アジア向けの貿易が最も多い傾向にあり、次いで欧州・北米と続きます。

  • アジア:60%
  • 北中南米:17%
  • 欧州:12%
  • 中東:11%

外為法に違反してしまう理由とは?

外為法を遵守し、コンプライアンス管理を徹底するためには、輸出管理令をはじめとする法律知識や各国規制の情報を常に把握しておかねばなりません。しかし、関係省庁や各機関が発行しているマニュアルや一つ一つの法令を十全に理解するには、相当な時間と手間がかかります。

また、対象国への制裁措置という側面を持つ外為法は、国際情勢の変化とも連動して改正が繰り返されます。そのため、各企業はこれらの変化に対しても柔軟かつタイムリーにキャッチアップすることが求められます。しかし、企業によっては、該非判定の対象となる品目が数十万件におよぶケースもあり、これらを都度、刷新・更新することは大変な労力をともないます。

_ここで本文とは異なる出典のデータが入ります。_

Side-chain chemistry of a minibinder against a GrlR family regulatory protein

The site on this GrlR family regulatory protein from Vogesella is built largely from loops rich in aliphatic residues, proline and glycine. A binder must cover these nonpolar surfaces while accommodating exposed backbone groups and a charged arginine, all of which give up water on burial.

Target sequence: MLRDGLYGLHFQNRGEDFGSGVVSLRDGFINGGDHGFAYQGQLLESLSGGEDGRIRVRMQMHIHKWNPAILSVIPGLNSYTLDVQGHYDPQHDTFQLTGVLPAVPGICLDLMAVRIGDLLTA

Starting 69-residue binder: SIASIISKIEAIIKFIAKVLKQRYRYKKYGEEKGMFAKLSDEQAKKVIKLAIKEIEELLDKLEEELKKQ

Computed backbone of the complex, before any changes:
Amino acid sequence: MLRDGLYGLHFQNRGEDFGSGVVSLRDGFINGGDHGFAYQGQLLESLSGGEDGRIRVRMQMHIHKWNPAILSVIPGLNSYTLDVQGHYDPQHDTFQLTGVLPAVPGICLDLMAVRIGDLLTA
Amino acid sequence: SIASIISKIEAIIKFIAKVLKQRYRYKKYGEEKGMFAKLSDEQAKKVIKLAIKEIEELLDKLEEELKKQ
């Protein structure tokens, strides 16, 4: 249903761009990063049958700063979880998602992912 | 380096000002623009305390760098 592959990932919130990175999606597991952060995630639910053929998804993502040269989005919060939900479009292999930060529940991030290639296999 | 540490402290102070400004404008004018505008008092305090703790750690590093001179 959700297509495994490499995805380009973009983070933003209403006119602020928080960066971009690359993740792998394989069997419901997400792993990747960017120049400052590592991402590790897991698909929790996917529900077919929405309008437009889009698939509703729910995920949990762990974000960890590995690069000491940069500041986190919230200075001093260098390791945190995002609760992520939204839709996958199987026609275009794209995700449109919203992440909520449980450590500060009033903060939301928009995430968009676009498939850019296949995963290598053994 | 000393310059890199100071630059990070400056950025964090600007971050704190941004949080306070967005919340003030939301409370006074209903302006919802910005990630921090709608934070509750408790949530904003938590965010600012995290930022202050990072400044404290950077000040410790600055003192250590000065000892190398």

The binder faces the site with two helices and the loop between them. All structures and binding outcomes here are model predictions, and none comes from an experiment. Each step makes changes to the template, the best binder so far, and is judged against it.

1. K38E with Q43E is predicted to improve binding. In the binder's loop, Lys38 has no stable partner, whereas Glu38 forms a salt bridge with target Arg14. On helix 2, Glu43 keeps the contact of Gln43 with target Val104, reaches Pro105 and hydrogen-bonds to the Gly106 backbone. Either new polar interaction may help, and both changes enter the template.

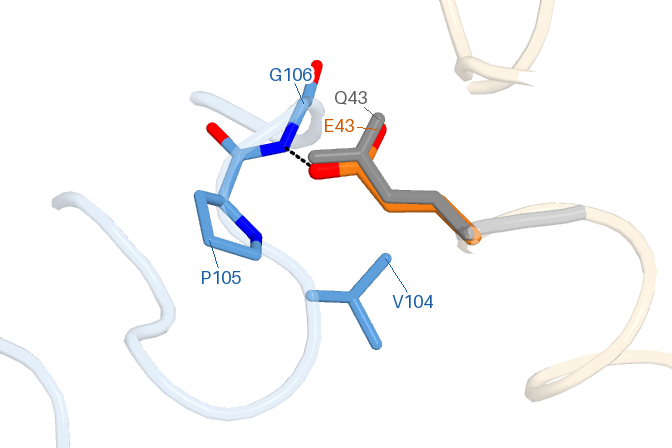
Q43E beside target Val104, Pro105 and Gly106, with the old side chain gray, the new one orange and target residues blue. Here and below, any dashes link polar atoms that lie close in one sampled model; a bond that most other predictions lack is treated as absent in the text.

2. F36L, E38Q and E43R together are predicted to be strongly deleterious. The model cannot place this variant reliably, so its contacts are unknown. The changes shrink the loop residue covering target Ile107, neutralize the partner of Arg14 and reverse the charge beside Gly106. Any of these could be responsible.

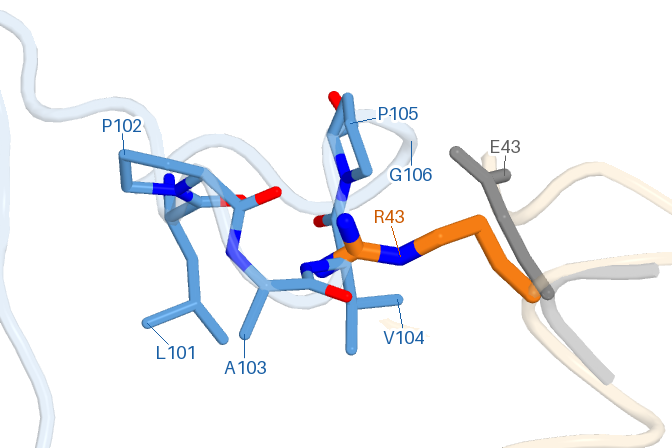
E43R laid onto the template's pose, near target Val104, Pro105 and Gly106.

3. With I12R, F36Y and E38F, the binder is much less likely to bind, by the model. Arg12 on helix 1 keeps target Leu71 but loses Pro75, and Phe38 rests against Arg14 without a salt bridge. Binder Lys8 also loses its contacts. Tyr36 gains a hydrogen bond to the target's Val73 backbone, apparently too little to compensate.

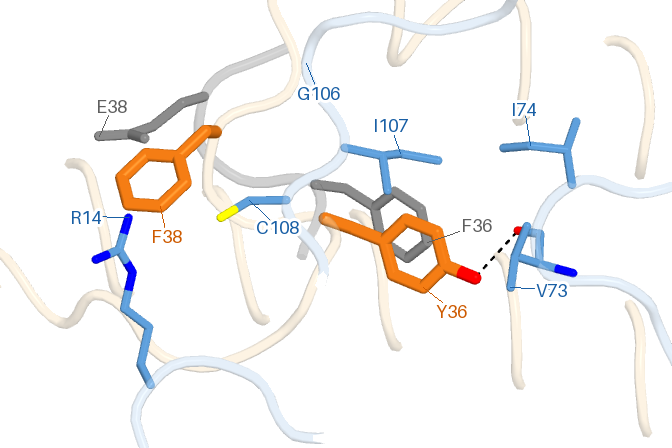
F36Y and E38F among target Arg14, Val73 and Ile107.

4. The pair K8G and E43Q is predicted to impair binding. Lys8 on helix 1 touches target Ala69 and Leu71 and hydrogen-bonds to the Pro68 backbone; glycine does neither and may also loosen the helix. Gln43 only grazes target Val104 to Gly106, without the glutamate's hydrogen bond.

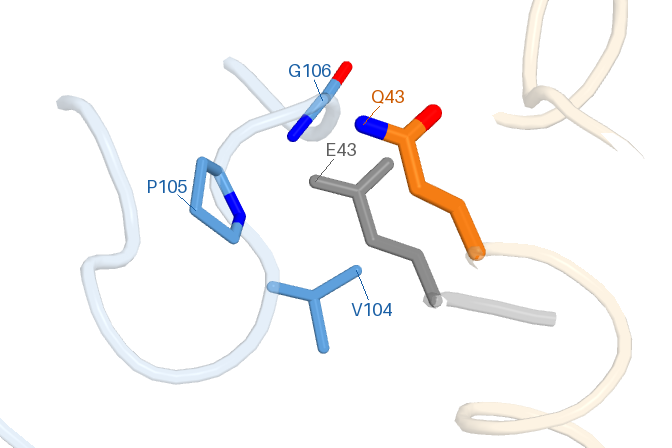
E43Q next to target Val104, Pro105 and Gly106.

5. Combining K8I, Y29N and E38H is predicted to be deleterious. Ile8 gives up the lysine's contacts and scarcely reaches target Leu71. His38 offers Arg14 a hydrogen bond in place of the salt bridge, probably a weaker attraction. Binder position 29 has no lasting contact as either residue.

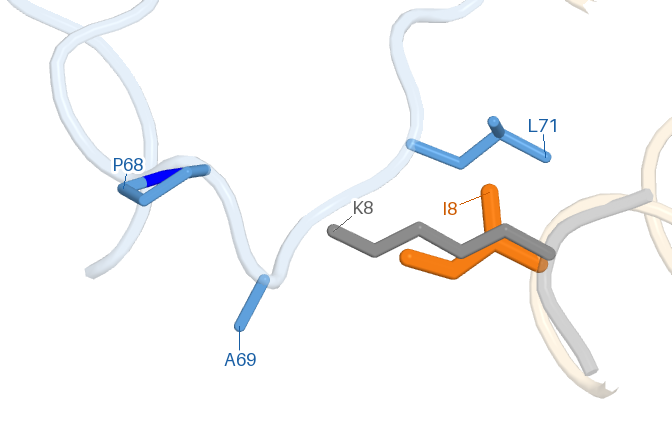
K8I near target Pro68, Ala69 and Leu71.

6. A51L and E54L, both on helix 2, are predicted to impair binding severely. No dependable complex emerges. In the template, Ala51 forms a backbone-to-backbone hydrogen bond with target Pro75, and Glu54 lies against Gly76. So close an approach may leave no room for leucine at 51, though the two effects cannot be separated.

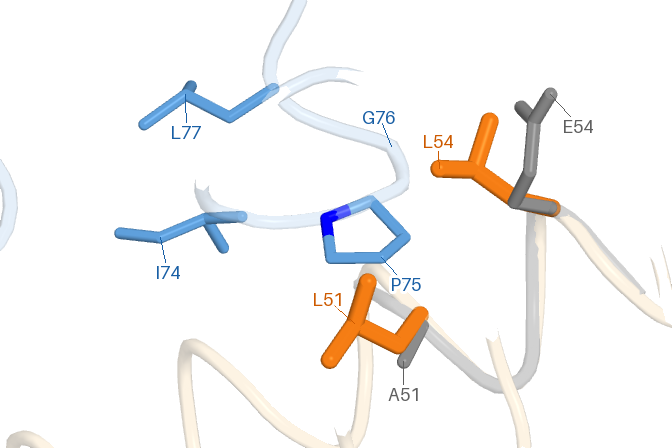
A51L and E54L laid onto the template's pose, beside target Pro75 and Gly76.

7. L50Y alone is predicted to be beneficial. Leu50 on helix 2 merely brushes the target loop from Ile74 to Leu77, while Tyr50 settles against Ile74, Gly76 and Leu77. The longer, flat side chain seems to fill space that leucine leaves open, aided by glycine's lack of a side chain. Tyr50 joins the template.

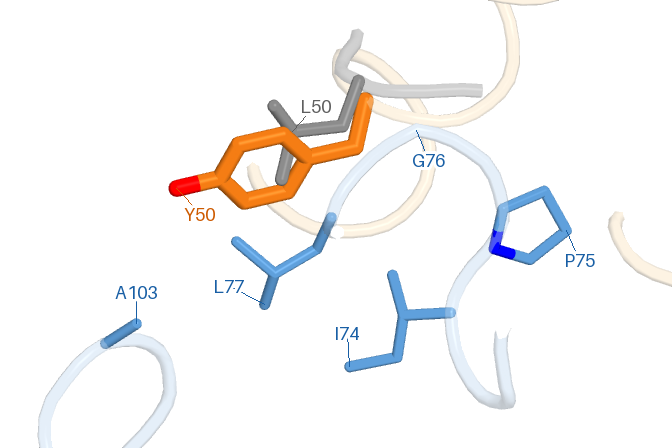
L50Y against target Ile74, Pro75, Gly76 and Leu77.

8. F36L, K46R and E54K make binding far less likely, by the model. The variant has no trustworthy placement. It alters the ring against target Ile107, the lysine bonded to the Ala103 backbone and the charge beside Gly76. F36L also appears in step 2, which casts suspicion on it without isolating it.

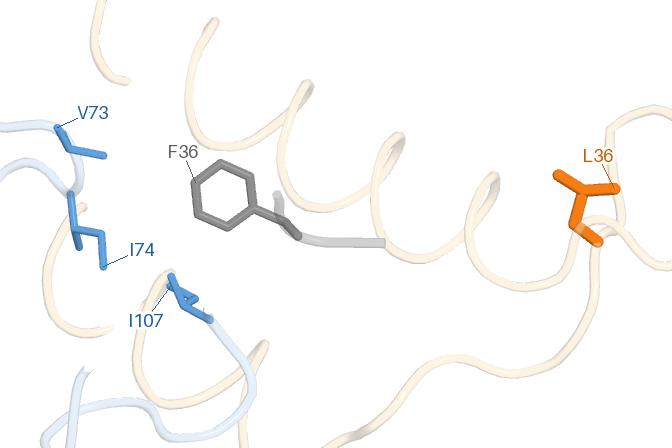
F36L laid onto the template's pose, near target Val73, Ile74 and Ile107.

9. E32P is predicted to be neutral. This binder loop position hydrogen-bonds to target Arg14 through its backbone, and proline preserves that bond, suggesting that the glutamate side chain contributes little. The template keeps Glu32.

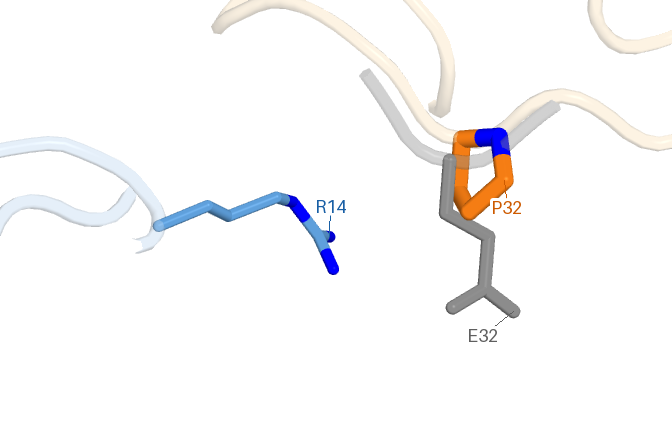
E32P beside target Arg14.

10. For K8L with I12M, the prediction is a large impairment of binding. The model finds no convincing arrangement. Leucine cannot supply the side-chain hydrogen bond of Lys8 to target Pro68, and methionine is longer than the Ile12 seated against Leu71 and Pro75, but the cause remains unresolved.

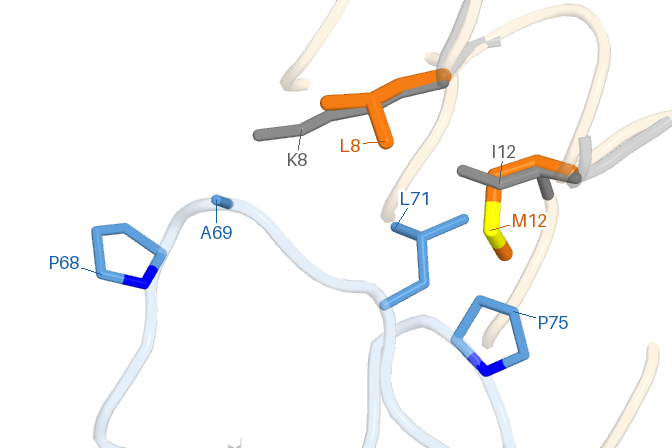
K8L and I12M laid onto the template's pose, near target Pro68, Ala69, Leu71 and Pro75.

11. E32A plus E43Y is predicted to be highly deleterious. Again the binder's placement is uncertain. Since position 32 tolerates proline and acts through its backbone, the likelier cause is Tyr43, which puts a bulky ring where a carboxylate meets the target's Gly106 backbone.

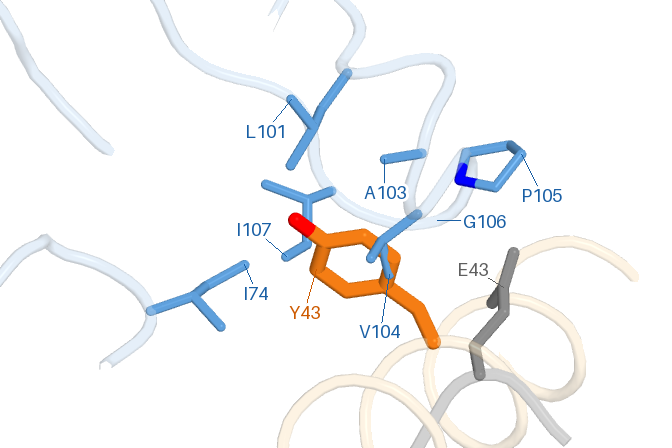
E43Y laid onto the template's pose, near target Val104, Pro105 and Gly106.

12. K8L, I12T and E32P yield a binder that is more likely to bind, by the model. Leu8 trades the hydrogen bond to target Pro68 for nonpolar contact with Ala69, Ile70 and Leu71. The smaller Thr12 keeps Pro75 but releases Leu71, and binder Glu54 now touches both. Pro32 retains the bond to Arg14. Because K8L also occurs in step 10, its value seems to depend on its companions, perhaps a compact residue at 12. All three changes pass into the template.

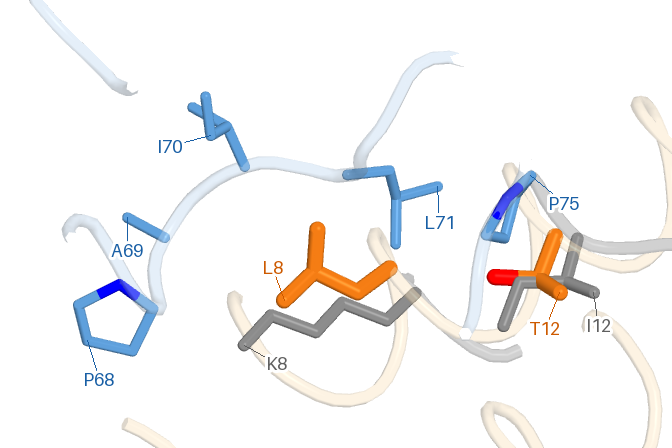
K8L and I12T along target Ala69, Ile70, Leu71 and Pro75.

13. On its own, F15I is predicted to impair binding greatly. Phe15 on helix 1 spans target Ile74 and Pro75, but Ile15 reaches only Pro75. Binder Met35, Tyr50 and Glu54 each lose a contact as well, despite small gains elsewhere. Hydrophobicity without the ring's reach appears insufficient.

このような理由から、知らず知らずのうちに外為法に違反してしまうことは少なくありません。では、具体的にどのようなプロセスにおいて違反が発生してしまうのでしょうか。各プロセスにおける要因を紐解きます。

外為法に違反してしまうケース① 該非判定のプロセス

該非判定のプロセスにおいて、外為法への違反が発生してしまうケースとして考えられる要因は以下のとおりです。

1.最新の法令に従って行えていない

政省令改正により、リスト規制の品目は原則毎年改訂されるため、単純に前例に従うだけでは、該非判定で違反する可能性があることにご留意ください。そのため関係省庁の公式発表や政府の公式ウェブサイトを参照し、常に最新の改定情報や見直しの状況を確認することが重要です。しかし、取り扱う貨物の種類が多い場合、リスト規制に関する法令が変わるたびに、判定結果を再判定するのは相当な負担になり得ます。

2.複数項目による規制を見落す

工作機械・炭素繊維のように複数の項目で規制されていることがあります。例えば、工作機械は、核兵器関連と通常兵器関連による規制対象です。どちらかを見落とすと該非判定に違反します。

3.部分品・附属品の規制を見落す

リスト規制の品目は、貨物だけでなく部分品・附属品も対象となることがあります。貨物・技術のマトリクス表で、元になる製品とともに部分品・附属品も検索する必要があります。

4.法令に記載されている名称と一般的な名称の違い

法令に記載されている名称と一般的な名称が異なる場合があり、貨物・技術のマトリクス表に掲載されている「読み替えが必要な用語」を参照する必要があります。(注3

5.別の企業が開発・製造したものを輸出する際に該非判定が困難

他社が開発・製造したものを輸出する際、技術的な知識がなければ該非判定ができません。また、化学品や素材が分からない機器などは判定不能となります。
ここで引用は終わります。